ABOUT THIS TASK => Each entry must be returned exactly. None may be omitted.
DATA FOR THE TASK Start Marker
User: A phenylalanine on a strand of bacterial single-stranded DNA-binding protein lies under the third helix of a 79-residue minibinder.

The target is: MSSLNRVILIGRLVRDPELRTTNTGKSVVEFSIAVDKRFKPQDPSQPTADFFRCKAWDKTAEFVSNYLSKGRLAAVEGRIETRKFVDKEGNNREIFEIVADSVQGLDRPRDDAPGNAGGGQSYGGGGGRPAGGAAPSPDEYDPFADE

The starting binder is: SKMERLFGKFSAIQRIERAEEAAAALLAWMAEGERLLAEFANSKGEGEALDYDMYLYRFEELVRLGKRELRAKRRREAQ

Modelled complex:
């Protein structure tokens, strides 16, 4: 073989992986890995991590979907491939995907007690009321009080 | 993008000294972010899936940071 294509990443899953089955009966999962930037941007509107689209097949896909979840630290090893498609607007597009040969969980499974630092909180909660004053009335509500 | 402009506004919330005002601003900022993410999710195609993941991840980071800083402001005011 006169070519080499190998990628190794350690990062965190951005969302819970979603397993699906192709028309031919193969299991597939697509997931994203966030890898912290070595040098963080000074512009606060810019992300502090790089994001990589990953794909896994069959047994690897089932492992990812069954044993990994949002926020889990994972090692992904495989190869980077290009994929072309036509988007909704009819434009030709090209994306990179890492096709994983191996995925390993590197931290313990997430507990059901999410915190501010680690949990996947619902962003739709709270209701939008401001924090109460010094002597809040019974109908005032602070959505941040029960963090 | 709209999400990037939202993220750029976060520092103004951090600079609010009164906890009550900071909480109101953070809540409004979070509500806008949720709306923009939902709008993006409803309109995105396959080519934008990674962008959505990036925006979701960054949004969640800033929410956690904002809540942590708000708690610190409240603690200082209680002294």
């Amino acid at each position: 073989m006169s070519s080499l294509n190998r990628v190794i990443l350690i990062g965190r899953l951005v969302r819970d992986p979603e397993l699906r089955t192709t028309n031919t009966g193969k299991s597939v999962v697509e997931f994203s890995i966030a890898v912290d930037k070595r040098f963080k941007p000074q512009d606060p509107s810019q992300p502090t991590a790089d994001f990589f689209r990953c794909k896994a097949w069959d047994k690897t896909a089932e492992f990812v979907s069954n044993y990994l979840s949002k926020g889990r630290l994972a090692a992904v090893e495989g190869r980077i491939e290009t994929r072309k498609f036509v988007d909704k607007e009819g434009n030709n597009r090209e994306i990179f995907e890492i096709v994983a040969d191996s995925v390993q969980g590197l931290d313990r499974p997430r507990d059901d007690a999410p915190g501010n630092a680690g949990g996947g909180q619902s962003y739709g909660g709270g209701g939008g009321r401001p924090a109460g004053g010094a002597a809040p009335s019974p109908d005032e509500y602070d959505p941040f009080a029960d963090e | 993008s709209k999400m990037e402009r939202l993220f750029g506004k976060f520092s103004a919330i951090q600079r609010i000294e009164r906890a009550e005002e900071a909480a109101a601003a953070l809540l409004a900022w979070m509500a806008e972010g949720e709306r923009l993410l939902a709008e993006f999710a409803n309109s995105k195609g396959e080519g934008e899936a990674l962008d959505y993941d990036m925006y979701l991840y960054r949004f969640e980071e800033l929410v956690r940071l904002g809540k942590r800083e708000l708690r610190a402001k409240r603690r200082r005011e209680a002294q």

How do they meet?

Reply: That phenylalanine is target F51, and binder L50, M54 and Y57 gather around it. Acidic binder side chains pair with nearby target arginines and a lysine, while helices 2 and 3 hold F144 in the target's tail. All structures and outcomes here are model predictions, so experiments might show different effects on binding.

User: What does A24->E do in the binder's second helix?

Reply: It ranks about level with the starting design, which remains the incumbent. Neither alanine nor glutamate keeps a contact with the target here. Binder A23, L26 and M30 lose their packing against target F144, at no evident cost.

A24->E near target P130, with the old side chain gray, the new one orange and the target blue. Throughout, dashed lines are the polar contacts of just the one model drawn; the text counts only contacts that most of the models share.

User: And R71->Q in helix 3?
DATA FOR THE TASK End Marker
SOLVED EXERCISE =>
User: A phenylalanine on a strand of bacterial single-stranded DNA-binding protein lies under the third helix of a 79-residue minibinder.

The target is: MSSLNRVILIGRLVRDPELRTTNTGKSVVEFSIAVDKRFKPQDPSQPTADFFRCKAWDKTAEFVSNYLSKGRLAAVEGRIETRKFVDKEGNNREIFEIVADSVQGLDRPRDDAPGNAGGGQSYGGGGGRPAGGAAPSPDEYDPFADE

The starting binder is: SKMERLFGKFSAIQRIERAEEAAAALLAWMAEGERLLAEFANSKGEGEALDYDMYLYRFEELVRLGKRELRAKRRREAQ

Modelled complex:
């Protein structure tokens, strides 16, 4: 073989992986890995991590979907491939995907007690009321009080 | 993008000294972010899936940071 294509990443899953089955009966999962930037941007509107689209097949896909979840630290090893498609607007597009040969969980499974630092909180909660004053009335509500 | 402009506004919330005002601003900022993410999710195609993941991840980071800083402001005011 006169070519080499190998990628190794350690990062965190951005969302819970979603397993699906192709028309031919193969299991597939697509997931994203966030890898912290070595040098963080000074512009606060810019992300502090790089994001990589990953794909896994069959047994690897089932492992990812069954044993990994949002926020889990994972090692992904495989190869980077290009994929072309036509988007909704009819434009030709090209994306990179890492096709994983191996995925390993590197931290313990997430507990059901999410915190501010680690949990996947619902962003739709709270209701939008401001924090109460010094002597809040019974109908005032602070959505941040029960963090 | 709209999400990037939202993220750029976060520092103004951090600079609010009164906890009550900071909480109101953070809540409004979070509500806008949720709306923009939902709008993006409803309109995105396959080519934008990674962008959505990036925006979701960054949004969640800033929410956690904002809540942590708000708690610190409240603690200082209680002294």
């Amino acid at each position: 073989m006169s070519s080499l294509n190998r990628v190794i990443l350690i990062g965190r899953l951005v969302r819970d992986p979603e397993l699906r089955t192709t028309n031919t009966g193969k299991s597939v999962v697509e997931f994203s890995i966030a890898v912290d930037k070595r040098f963080k941007p000074q512009d606060p509107s810019q992300p502090t991590a790089d994001f990589f689209r990953c794909k896994a097949w069959d047994k690897t896909a089932e492992f990812v979907s069954n044993y990994l979840s949002k926020g889990r630290l994972a090692a992904v090893e495989g190869r980077i491939e290009t994929r072309k498609f036509v988007d909704k607007e009819g434009n030709n597009r090209e994306i990179f995907e890492i096709v994983a040969d191996s995925v390993q969980g590197l931290d313990r499974p997430r507990d059901d007690a999410p915190g501010n630092a680690g949990g996947g909180q619902s962003y739709g909660g709270g209701g939008g009321r401001p924090a109460g004053g010094a002597a809040p009335s019974p109908d005032e509500y602070d959505p941040f009080a029960d963090e | 993008s709209k999400m990037e402009r939202l993220f750029g506004k976060f520092s103004a919330i951090q600079r609010i000294e009164r906890a009550e005002e900071a909480a109101a601003a953070l809540l409004a900022w979070m509500a806008e972010g949720e709306r923009l993410l939902a709008e993006f999710a409803n309109s995105k195609g396959e080519g934008e899936a990674l962008d959505y993941d990036m925006y979701l991840y960054r949004f969640e980071e800033l929410v956690r940071l904002g809540k942590r800083e708000l708690r610190a402001k409240r603690r200082r005011e209680a002294q």

How do they meet?

Reply: That phenylalanine is target F51, and binder L50, M54 and Y57 gather around it. Acidic binder side chains pair with nearby target arginines and a lysine, while helices 2 and 3 hold F144 in the target's tail. All structures and outcomes here are model predictions, so experiments might show different effects on binding.

User: What does A24->E do in the binder's second helix?

Reply: It ranks about level with the starting design, which remains the incumbent. Neither alanine nor glutamate keeps a contact with the target here. Binder A23, L26 and M30 lose their packing against target F144, at no evident cost.

A24->E near target P130, with the old side chain gray, the new one orange and the target blue. Throughout, dashed lines are the polar contacts of just the one model drawn; the text counts only contacts that most of the models share.

User: And R71->Q in helix 3?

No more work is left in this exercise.